Only the lines from the one with "## Variant 4: positions 7, 10, 11 and 18" to the end of the material should be reproduced, exactly and in full, both ends included.

•••

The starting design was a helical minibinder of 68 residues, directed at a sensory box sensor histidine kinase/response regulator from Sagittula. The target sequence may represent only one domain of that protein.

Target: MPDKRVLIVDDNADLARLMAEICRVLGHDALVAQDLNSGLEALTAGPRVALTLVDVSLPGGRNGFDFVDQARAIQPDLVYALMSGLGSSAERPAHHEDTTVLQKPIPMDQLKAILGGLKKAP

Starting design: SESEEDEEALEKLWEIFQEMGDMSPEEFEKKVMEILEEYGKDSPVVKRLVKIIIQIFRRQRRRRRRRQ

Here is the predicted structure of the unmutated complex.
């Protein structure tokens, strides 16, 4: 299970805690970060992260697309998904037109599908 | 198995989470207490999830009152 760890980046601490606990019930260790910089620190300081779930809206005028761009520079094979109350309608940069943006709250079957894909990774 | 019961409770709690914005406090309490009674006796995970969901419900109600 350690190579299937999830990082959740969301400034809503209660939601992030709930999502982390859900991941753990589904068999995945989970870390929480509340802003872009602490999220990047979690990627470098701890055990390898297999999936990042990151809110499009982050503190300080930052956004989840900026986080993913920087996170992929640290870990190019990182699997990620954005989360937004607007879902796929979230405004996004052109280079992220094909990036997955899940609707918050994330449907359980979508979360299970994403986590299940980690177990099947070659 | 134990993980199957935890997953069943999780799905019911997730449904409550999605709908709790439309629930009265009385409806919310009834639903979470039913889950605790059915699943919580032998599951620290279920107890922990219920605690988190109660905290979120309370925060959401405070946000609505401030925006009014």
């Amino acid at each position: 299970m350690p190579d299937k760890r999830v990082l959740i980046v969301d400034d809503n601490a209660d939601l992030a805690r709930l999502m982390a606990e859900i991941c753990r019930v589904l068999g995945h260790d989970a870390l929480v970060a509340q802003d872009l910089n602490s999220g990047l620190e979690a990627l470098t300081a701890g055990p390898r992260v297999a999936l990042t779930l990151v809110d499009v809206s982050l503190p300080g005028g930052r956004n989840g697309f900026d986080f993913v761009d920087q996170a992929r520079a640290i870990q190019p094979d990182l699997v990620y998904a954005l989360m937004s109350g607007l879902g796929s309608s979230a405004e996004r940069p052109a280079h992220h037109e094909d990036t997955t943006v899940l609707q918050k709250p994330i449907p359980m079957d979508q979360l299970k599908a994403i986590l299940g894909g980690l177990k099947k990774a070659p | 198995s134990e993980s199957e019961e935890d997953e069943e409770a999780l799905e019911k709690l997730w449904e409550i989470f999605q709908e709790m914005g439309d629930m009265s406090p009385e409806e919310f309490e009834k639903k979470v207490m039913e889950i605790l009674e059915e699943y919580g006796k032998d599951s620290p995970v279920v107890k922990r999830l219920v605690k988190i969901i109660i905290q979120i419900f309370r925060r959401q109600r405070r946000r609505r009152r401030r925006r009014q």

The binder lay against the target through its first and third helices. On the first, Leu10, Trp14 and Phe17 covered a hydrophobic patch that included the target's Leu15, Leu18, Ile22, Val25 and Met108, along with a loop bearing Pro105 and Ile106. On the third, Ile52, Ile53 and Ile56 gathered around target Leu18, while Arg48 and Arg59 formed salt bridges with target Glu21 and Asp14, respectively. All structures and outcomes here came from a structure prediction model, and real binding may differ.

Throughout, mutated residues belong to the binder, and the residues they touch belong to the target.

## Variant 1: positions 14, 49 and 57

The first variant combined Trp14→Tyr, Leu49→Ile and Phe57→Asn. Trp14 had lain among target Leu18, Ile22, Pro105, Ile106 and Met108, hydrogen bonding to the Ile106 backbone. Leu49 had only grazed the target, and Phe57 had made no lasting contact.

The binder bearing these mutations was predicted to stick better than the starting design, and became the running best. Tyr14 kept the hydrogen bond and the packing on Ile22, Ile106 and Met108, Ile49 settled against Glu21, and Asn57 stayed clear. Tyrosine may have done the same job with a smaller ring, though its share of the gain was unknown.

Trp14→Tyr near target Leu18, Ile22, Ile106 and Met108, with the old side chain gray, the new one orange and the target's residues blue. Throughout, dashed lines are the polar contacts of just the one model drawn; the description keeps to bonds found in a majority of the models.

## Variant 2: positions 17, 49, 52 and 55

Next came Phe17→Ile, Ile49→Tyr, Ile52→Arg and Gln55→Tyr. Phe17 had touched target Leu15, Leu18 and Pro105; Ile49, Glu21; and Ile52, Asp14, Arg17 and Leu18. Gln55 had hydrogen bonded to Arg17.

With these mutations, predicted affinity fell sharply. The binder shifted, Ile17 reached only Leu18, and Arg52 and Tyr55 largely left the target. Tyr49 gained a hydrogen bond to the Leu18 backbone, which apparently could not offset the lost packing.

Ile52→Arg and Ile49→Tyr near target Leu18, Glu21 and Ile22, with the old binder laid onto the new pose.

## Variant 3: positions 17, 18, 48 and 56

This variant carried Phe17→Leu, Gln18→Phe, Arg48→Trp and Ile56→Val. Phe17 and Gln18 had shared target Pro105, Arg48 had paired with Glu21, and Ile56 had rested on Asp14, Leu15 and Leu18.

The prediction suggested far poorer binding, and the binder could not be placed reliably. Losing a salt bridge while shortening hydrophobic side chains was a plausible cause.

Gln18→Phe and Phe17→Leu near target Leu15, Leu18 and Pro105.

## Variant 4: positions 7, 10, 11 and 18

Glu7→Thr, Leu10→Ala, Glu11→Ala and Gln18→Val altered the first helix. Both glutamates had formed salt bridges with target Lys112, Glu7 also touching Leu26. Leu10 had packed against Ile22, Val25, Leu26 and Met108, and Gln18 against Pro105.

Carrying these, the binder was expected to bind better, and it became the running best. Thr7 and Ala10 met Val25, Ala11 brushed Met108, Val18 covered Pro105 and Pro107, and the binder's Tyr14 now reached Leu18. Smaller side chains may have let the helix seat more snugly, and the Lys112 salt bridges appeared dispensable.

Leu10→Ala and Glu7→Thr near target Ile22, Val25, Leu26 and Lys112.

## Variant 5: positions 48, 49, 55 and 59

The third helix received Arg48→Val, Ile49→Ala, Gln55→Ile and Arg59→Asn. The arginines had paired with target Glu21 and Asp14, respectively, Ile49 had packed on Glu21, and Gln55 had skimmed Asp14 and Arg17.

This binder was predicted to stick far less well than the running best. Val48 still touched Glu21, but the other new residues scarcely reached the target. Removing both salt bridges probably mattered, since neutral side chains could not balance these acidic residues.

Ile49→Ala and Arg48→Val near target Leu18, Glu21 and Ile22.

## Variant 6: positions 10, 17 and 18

•••

Completed exercise:
## Variant 4: positions 7, 10, 11 and 18

Glu7→Thr, Leu10→Ala, Glu11→Ala and Gln18→Val altered the first helix. Both glutamates had formed salt bridges with target Lys112, Glu7 also touching Leu26. Leu10 had packed against Ile22, Val25, Leu26 and Met108, and Gln18 against Pro105.

Carrying these, the binder was expected to bind better, and it became the running best. Thr7 and Ala10 met Val25, Ala11 brushed Met108, Val18 covered Pro105 and Pro107, and the binder's Tyr14 now reached Leu18. Smaller side chains may have let the helix seat more snugly, and the Lys112 salt bridges appeared dispensable.

Leu10→Ala and Glu7→Thr near target Ile22, Val25, Leu26 and Lys112.

## Variant 5: positions 48, 49, 55 and 59

The third helix received Arg48→Val, Ile49→Ala, Gln55→Ile and Arg59→Asn. The arginines had paired with target Glu21 and Asp14, respectively, Ile49 had packed on Glu21, and Gln55 had skimmed Asp14 and Arg17.

This binder was predicted to stick far less well than the running best. Val48 still touched Glu21, but the other new residues scarcely reached the target. Removing both salt bridges probably mattered, since neutral side chains could not balance these acidic residues.

Ile49→Ala and Arg48→Val near target Leu18, Glu21 and Ile22.

## Variant 6: positions 10, 17 and 18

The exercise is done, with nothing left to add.